Se fosse possível fraudar a urna eletrônica, candidatos não gastariam tanto com marketing eleitoral

O presidente Jair Bolsonaro diz que houve fraude eleitoral em 2018. Mas não conseguiu apresentar provas de que isto tenha ocorrido

Jair Messias Bolsonaro: votando em 2018 | Foto: Reprodução

Alexandre Azevedo

Especial para o Jornal Opção

Há cerca de dois meses, o presidente da República, Jair Bolsonaro, afirmou ter provas de que a sua eleição fora fraudada. Qualquer pessoa ao ler isso pensaria: como uma presidente confessa ter fraudado a sua eleição? Mas não se tratava disso. O chefe do Executivo sugere que teria vencido a eleição no primeiro turno — o que não teria ocorrido devido à suposta fraude.

Até o presente momento, o presidente ainda não apresentou qualquer prova de suas alegações. Estamos todos aguardando. E seria bom entregar as provas o quanto antes à Polícia Federal, sob pena de, além de ser passar por néscio, cometer crime.

A falta de confiança na urna eletrônica não é uma exclusividade do presidente da República, embora ele potencialize as teorias de conspiração.

Quem não se recorda de vídeos na eleição de 2018 em que um eleitor, ao pretender votar para presidente da República, digita 17 e aparecia o voto nulo? Tudo isso ocorreu porque o eleitor digitava 17 para o cargo de governador e não existia nenhum candidato, no Estado de Goiás, com esse número. Assim, não houve qualquer falha nas urnas, mas incapacidade de se ler uma simples instrução que aparecia n o monitor da urna eletrônica.

Se fosse possível fraudar a urna eletrônica, candidatos e partidos políticos não gastariam tanto com marketing político-eleitoral

Em defesa da confiabilidade da urna eletrônica, pedimos licença para apresentar o argumento mais impactante: se houvesse a possibilidade de se fraudar a urna para alterar o resultado de uma eleição, os candidatos e partidos políticos não gastariam tanto com marketing eleitoral e político.

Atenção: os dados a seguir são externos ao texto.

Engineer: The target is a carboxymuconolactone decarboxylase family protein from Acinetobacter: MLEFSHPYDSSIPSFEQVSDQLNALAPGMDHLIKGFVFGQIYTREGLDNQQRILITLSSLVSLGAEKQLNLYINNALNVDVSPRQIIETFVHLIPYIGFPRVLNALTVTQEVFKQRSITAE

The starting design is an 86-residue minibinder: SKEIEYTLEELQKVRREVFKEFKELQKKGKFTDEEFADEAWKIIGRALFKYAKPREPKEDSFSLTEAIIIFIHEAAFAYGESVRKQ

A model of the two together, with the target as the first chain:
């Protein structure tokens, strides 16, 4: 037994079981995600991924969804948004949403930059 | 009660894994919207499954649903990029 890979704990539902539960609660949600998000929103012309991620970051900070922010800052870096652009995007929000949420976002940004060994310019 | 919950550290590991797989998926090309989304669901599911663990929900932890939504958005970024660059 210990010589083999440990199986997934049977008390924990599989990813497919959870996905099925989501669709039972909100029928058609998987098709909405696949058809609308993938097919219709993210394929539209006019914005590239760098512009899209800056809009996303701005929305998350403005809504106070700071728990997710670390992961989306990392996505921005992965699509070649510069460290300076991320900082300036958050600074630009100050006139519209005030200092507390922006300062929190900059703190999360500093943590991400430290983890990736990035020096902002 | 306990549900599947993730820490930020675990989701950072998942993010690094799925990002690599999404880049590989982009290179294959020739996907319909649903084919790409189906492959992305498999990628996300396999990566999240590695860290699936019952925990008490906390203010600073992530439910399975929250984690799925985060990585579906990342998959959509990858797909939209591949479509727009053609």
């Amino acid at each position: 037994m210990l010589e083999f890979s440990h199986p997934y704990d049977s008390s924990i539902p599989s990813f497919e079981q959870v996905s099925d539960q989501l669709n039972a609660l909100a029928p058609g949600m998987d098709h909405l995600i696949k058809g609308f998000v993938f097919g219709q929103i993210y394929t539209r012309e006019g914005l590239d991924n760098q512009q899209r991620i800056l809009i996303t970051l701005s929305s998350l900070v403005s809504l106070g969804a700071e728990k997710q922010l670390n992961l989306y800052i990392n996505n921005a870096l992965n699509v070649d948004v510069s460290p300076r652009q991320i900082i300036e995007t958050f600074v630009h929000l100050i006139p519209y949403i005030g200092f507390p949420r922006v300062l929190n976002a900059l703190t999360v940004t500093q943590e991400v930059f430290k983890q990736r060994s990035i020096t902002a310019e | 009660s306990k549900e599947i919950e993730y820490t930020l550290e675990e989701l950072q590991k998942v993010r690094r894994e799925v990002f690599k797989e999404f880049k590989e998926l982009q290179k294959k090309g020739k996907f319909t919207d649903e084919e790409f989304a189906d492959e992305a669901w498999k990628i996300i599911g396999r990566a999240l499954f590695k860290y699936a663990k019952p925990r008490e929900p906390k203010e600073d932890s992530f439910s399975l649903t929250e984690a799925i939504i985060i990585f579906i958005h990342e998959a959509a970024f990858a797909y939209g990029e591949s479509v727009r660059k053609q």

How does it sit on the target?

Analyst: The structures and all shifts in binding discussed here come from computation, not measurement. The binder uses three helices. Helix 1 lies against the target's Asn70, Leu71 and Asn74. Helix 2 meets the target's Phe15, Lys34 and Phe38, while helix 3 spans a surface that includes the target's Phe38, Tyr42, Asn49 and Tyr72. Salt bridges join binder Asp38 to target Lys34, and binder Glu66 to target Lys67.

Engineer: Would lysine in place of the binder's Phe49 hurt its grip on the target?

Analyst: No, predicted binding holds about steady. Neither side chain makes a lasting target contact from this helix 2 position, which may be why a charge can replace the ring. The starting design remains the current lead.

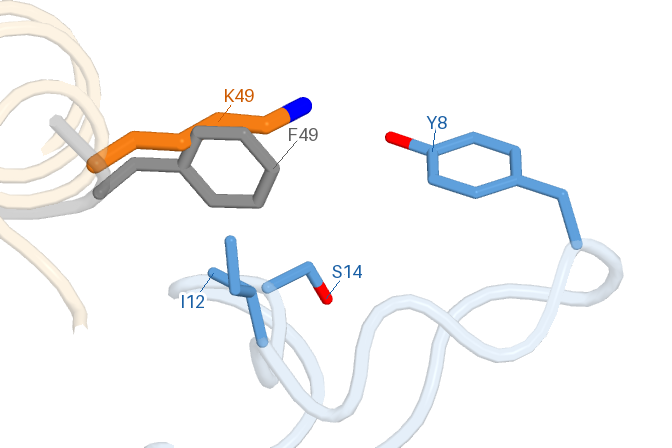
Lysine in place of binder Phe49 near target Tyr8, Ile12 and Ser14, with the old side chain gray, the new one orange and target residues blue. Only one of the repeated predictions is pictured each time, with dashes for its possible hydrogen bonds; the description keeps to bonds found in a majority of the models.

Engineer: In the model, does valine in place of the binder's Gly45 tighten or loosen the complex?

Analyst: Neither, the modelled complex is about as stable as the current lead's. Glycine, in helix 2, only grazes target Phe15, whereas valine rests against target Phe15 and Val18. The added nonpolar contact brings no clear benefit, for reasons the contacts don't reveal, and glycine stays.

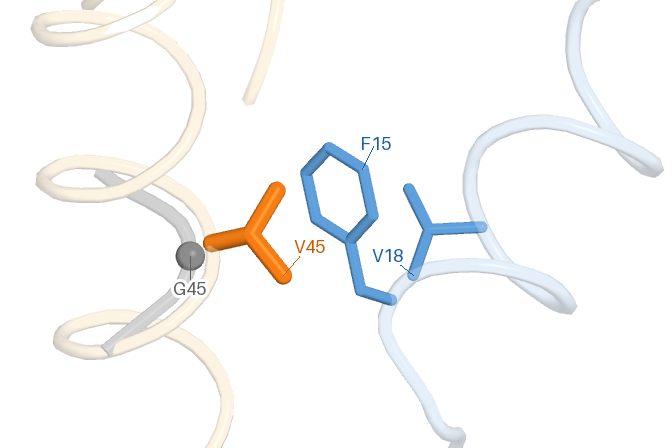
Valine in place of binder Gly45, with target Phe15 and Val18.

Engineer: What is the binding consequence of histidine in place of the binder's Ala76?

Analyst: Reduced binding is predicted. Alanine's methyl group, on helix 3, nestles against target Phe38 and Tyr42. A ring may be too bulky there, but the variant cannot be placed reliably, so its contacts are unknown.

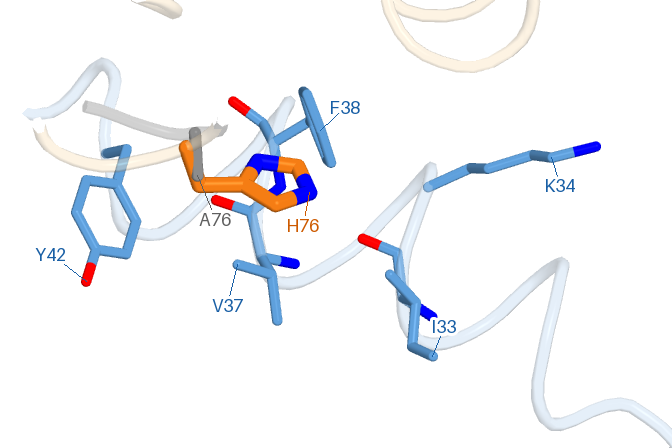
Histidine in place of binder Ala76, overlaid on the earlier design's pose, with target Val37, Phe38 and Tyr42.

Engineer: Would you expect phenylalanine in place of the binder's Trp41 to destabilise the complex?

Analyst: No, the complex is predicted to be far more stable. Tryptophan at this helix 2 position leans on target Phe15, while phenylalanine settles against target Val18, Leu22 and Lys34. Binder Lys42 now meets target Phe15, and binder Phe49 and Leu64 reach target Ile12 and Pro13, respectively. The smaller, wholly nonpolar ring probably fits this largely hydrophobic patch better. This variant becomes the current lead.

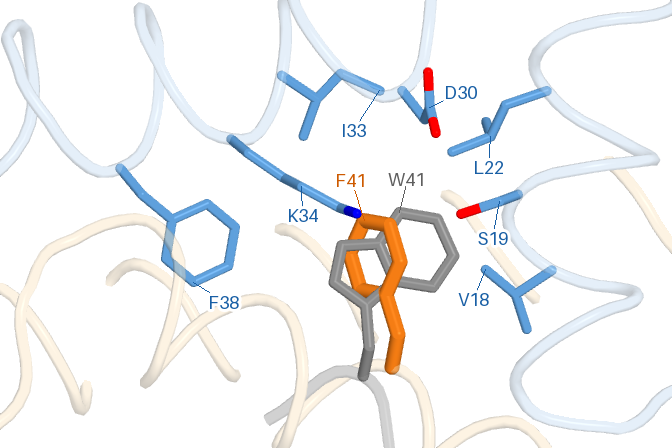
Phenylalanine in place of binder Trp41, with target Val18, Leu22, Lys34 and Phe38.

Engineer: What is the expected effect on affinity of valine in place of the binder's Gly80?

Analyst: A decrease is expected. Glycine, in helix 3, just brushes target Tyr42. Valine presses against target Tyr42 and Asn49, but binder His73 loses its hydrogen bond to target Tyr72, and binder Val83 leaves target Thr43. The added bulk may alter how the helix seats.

Todos os recursos seriam destinados à contratação de um hacker.

Ainda que fosse possível a ação de um hacker, ele não poderia fraudar uma eleição. É que, ao final da votação, os mesários imprimem um boletim de urna, contendo o nome dos candidatos que obtiveram votos naquela seção eleitoral, acompanhado da quantidade de votos de cada um. Ora, a alteração do resultado do pleito, mediante invasão nos computadores da Justiça Eleitoral, poderia facilmente ser detectada com a mera conferência com os boletins já mencionados.

Importante frisar que os boletins de urna são emitidos para qualquer partido político representado na seção eleitoral.

Em 2014 Diego Aranha, professor da Unicamp e um dos grandes críticos da confiabilidade das urnas eletrônicas, criou o aplicativo Você Fiscal para que qualquer eleitor pudesse fotografar o boletim de urna e, posteriormente, conferir com o resultado oficial. Nas palavras do professor Diego Aranha “vamos comparar os nossos resultados com os da Justiça Eleitoral. Se não houver falhas ou fraude nesta etapa da eleição, os dados vão bater”.

A iniciativa foi saudada com grande entusiasmo pela Justiça Eleitoral, tanto que nas eleições posteriores (2016 e 2018) criou o QR Code nos boletins de urna para facilitar a fiscalização pelos eleitores.

As urnas eletrônicas não estão conectadas à internet, de
modo que não é possível a atuação de hacker sobre elas

Por último, as urnas eletrônicas não estão conectadas à internet, de modo que não é possível uma atuação de hacker sobre elas.

Seria, então, possível a atuação de um fraudador interno? Isto é, um servidor da Justiça Eleitoral, com acesso privilegiado ao sistema, poderia fraudar os sistemas da urna eletrônica?

Em tese isso seria possível. Contudo, a Justiça Eleitoral realiza vários testes com a presença de inúmeros especialistas em Tecnologia da Informação, TI, e, até hoje, nenhuma fraude foi detectada.

De mais a mais, qualquer comando fraudulento poderia ser facilmente detectado em uma auditoria.

Em 2014, o candidato a presidente da República derrotado Aécio Neves, pressionado por parcela de seu eleitorado insatisfeita com o resultado da eleição, requereu a realização de uma auditoria externa nas urnas eletrônicas. O resultado foi o já esperado: não se detectou qualquer fraude.

Nas próximas semanas iremos tratar de alguns mitos sobre as urnas eletrônicas.

Alexandre Azevedo é professor da na Pontifícia Universidade Católica de Goiás e na Faculdade Alfredo Nasser (Unifan). É mestre em Direito Eleitoral.